WHAT TO WORK ON. Counting task for the entries below: give the number of lines that contain the word "complex", with no other text.

GIVEN RECORDS.

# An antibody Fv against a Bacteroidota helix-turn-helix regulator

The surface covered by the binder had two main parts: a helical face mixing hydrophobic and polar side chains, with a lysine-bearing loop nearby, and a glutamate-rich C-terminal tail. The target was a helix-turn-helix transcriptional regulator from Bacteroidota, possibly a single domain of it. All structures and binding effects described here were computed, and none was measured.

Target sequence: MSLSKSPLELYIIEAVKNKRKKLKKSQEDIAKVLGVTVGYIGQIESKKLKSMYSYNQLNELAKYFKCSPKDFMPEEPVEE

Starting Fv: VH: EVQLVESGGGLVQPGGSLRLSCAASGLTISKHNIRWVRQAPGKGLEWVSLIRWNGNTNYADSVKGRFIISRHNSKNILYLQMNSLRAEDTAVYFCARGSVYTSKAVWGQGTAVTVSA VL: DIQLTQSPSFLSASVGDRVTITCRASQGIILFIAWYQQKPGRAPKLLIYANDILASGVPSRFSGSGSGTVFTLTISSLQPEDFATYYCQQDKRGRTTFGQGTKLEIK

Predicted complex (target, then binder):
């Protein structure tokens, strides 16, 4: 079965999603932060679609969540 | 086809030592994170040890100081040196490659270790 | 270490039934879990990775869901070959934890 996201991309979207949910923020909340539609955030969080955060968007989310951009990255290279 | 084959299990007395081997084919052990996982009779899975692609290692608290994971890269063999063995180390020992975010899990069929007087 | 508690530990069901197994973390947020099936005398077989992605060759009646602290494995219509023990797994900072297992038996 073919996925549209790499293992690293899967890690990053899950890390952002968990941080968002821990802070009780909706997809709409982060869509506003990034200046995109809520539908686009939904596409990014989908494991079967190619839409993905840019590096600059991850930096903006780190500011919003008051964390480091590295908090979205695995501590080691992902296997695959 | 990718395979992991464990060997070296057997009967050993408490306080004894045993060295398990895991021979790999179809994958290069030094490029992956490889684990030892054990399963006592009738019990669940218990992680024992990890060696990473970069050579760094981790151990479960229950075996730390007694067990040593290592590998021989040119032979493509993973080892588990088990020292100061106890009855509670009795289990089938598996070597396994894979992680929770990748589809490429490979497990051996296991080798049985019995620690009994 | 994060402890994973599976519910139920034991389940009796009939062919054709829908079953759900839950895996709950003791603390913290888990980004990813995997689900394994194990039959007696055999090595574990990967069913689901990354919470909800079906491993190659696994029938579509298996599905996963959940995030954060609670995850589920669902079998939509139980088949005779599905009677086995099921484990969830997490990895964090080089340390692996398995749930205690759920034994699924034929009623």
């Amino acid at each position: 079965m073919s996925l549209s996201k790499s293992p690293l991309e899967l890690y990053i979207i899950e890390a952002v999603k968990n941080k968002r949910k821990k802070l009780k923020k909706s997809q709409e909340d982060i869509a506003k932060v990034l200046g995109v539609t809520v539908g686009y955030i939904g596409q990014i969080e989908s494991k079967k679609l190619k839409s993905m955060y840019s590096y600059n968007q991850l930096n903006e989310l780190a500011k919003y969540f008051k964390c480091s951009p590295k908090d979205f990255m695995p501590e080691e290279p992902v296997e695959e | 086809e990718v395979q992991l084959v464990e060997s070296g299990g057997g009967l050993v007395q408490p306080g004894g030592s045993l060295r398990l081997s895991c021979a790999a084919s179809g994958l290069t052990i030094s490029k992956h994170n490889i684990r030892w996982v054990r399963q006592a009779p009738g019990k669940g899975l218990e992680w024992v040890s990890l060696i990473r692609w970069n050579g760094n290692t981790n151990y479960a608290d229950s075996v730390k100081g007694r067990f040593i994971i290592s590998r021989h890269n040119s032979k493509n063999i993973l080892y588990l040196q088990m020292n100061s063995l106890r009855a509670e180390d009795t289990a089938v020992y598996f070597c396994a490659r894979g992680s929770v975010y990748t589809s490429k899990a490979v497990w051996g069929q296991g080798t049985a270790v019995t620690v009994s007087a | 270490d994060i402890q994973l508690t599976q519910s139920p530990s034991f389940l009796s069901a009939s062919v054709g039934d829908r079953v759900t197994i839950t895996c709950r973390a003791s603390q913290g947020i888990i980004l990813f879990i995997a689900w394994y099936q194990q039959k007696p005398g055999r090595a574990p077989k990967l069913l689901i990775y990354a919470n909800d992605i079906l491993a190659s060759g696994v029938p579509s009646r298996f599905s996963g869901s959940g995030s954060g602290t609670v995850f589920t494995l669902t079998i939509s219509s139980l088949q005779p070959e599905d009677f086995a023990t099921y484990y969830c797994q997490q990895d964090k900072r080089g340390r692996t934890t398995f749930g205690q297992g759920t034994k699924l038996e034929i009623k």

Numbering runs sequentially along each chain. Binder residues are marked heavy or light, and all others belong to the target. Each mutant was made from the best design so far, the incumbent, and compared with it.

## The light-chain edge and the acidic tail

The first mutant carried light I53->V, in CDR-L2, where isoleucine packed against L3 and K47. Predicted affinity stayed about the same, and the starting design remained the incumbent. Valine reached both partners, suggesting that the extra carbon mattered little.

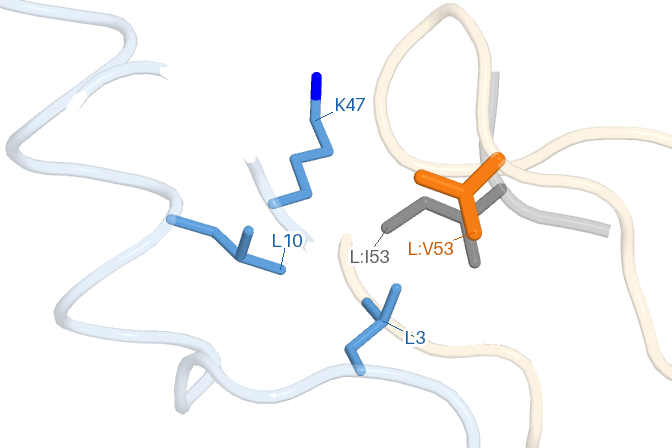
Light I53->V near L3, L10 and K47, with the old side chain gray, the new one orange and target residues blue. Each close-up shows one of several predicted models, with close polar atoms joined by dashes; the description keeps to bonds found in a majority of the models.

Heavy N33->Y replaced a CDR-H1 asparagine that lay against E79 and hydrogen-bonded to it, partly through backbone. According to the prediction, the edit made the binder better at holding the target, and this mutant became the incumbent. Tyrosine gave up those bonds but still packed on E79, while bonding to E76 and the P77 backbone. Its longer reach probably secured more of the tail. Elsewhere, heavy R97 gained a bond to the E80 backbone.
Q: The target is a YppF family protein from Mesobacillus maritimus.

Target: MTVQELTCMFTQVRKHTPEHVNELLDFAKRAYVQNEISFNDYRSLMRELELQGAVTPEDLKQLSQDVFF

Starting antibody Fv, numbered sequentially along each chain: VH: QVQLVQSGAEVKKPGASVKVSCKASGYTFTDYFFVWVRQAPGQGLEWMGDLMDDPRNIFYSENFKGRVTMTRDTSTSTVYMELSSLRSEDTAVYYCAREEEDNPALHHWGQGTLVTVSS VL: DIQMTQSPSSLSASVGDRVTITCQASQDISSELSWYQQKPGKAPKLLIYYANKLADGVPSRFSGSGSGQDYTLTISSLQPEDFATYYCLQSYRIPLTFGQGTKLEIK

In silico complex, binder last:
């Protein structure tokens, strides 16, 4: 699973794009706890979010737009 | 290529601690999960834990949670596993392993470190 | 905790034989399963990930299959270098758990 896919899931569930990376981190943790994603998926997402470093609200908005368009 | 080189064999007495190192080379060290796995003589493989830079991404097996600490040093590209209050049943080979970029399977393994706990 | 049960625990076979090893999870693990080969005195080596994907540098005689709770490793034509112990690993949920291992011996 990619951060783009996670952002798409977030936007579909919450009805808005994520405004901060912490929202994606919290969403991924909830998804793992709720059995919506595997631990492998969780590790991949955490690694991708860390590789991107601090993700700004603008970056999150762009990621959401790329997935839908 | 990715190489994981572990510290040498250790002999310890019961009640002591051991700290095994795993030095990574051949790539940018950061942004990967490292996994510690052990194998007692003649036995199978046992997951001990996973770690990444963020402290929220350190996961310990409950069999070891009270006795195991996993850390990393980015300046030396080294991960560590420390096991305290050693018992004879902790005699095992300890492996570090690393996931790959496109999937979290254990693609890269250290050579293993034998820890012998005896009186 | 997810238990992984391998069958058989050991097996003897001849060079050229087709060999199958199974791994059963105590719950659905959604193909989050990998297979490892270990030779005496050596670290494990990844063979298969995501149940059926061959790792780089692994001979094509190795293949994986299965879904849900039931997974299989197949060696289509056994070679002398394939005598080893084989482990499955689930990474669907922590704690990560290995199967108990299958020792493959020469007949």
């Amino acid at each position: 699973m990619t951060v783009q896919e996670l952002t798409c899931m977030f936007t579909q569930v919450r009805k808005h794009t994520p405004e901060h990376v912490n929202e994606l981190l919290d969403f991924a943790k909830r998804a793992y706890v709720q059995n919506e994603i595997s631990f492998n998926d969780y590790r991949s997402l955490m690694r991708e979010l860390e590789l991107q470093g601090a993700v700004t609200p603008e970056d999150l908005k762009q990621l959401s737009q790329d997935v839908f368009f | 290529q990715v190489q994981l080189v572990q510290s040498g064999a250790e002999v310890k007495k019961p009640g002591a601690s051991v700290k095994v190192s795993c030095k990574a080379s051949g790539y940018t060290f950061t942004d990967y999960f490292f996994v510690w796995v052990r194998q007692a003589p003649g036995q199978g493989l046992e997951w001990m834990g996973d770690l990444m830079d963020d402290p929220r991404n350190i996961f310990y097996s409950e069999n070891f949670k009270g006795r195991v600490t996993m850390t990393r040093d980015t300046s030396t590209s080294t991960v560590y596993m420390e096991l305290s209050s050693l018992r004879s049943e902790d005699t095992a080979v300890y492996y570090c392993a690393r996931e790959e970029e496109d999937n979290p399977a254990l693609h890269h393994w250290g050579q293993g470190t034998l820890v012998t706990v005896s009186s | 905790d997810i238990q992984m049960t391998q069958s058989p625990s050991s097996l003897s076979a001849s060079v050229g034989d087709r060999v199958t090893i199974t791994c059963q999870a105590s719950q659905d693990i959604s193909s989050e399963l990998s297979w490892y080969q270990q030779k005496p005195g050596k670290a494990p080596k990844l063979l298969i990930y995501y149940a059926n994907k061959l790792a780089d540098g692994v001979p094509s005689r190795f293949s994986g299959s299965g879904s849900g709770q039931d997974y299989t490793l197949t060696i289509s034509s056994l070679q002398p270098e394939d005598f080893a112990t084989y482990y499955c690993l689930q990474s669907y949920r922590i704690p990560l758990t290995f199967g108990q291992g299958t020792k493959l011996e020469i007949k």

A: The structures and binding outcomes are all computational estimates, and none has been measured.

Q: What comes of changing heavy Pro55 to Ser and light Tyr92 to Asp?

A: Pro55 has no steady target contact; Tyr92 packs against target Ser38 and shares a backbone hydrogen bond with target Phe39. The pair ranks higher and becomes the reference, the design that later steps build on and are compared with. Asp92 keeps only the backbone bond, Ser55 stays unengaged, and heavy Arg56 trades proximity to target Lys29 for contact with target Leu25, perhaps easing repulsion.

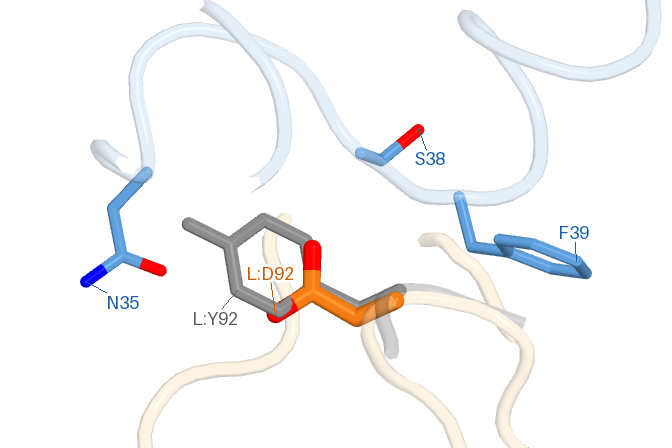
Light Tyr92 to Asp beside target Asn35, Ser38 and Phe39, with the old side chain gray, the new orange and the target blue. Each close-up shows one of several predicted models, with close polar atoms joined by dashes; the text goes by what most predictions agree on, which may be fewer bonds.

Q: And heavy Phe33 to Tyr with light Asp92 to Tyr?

RESPONSE TO THIS EXERCISE. 2